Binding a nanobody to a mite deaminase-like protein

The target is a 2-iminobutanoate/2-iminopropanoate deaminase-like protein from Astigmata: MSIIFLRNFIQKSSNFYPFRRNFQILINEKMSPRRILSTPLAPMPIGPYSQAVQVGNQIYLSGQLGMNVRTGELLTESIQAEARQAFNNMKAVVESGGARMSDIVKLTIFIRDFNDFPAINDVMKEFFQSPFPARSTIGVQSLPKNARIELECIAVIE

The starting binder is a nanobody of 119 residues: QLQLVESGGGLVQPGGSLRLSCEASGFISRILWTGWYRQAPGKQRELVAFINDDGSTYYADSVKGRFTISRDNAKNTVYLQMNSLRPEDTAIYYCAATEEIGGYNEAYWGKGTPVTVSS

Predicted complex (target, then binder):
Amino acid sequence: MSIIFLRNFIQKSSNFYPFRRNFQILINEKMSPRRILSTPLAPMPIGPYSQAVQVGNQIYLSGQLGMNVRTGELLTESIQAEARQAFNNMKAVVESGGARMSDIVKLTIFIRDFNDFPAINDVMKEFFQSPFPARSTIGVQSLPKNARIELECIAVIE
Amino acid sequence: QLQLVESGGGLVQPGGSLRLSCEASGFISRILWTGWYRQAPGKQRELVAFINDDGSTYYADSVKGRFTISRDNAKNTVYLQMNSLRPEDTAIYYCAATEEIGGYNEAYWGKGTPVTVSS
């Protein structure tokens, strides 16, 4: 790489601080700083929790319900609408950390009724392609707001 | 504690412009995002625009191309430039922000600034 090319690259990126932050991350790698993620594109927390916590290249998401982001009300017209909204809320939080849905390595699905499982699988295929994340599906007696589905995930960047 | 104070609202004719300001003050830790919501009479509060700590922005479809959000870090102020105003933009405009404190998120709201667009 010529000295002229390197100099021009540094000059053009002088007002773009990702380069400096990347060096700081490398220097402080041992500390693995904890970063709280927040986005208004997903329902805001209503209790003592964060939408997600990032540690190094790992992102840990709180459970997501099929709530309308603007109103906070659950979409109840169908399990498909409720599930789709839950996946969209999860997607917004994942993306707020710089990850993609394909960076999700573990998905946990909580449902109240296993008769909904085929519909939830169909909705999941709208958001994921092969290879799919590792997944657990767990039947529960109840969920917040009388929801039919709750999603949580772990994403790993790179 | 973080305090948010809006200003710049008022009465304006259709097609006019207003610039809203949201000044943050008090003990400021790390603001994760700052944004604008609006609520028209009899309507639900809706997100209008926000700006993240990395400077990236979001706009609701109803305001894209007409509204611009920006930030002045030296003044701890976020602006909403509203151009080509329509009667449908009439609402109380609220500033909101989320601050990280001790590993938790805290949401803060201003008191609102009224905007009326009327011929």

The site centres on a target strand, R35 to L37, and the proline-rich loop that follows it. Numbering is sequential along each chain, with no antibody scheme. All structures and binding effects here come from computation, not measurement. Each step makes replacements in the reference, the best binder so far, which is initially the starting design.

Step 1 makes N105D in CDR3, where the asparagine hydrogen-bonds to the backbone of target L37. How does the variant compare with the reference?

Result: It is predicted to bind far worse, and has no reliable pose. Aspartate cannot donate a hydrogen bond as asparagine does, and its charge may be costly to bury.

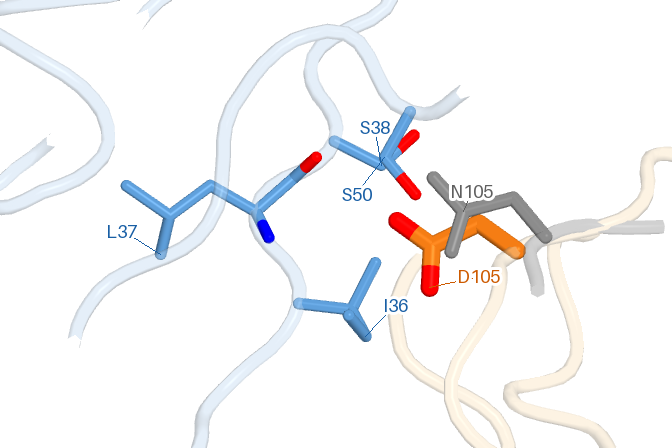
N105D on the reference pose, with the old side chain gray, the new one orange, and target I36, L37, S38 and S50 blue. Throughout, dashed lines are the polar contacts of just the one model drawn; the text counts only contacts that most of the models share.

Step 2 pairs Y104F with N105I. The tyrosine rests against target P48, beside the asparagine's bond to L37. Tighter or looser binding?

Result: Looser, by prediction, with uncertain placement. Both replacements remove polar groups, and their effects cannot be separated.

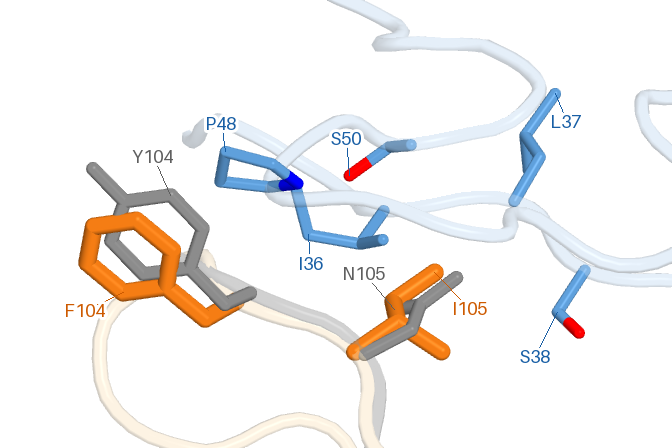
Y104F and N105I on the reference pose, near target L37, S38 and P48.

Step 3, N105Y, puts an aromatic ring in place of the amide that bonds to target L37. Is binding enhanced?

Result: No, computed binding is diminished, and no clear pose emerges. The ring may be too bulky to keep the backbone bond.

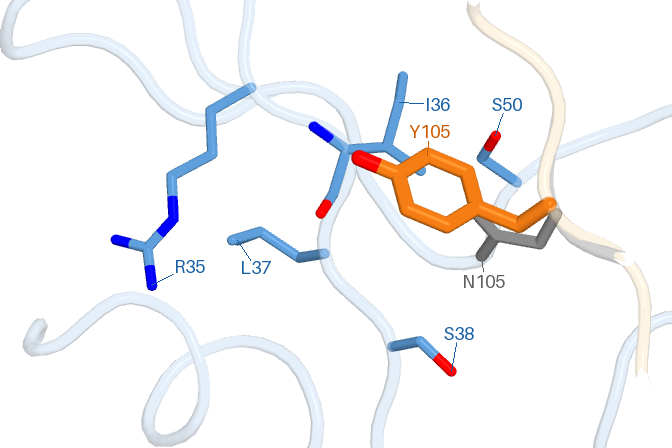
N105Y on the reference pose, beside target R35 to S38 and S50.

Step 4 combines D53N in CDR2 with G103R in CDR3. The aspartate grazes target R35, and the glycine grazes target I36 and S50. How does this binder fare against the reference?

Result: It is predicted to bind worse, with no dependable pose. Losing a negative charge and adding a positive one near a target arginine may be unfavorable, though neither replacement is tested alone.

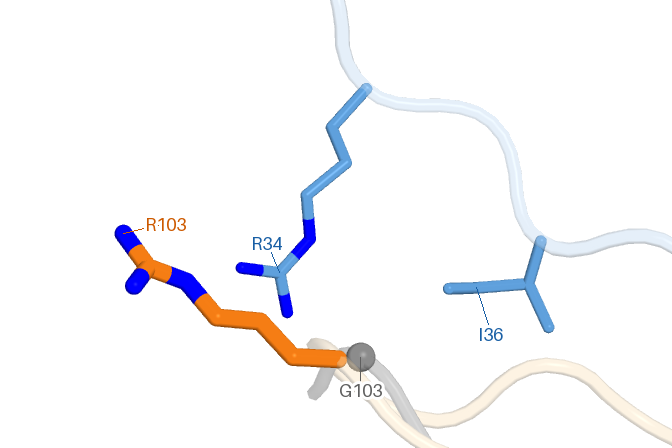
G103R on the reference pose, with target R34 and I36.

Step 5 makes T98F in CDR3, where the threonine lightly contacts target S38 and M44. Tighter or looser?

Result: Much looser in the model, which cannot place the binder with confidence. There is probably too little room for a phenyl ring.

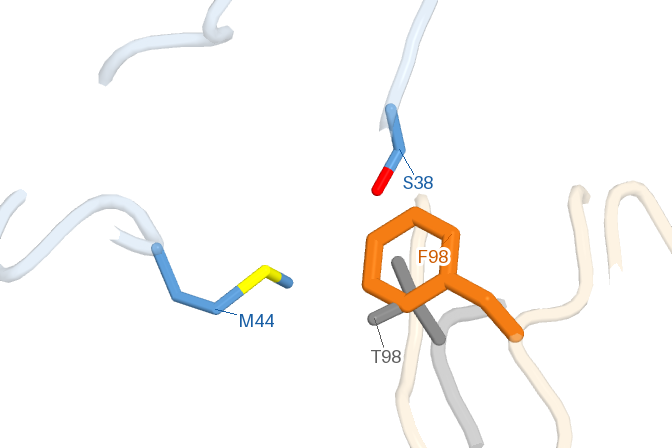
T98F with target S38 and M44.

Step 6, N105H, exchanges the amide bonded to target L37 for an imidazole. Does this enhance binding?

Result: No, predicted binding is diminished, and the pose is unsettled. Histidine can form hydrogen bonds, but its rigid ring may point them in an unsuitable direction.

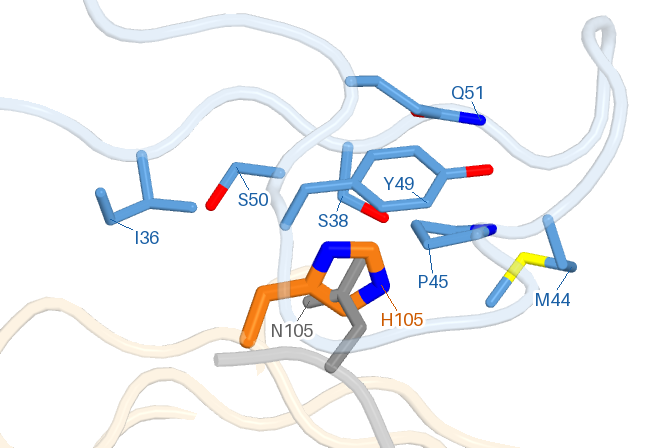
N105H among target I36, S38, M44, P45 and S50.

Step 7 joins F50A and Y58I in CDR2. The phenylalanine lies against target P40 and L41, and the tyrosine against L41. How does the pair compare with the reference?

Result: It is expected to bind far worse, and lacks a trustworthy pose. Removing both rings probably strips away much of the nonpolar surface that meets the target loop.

......

Select and copy every line of the listing with the word "makes".

The site centres on a target strand, R35 to L37, and the proline-rich loop that follows it. Numbering is sequential along each chain, with no antibody scheme. All structures and binding effects here come from computation, not measurement. Each step makes replacements in the reference, the best binder so far, which is initially the starting design.
Step 1 makes N105D in CDR3, where the asparagine hydrogen-bonds to the backbone of target L37. How does the variant compare with the reference?
Step 5 makes T98F in CDR3, where the threonine lightly contacts target S38 and M44. Tighter or looser?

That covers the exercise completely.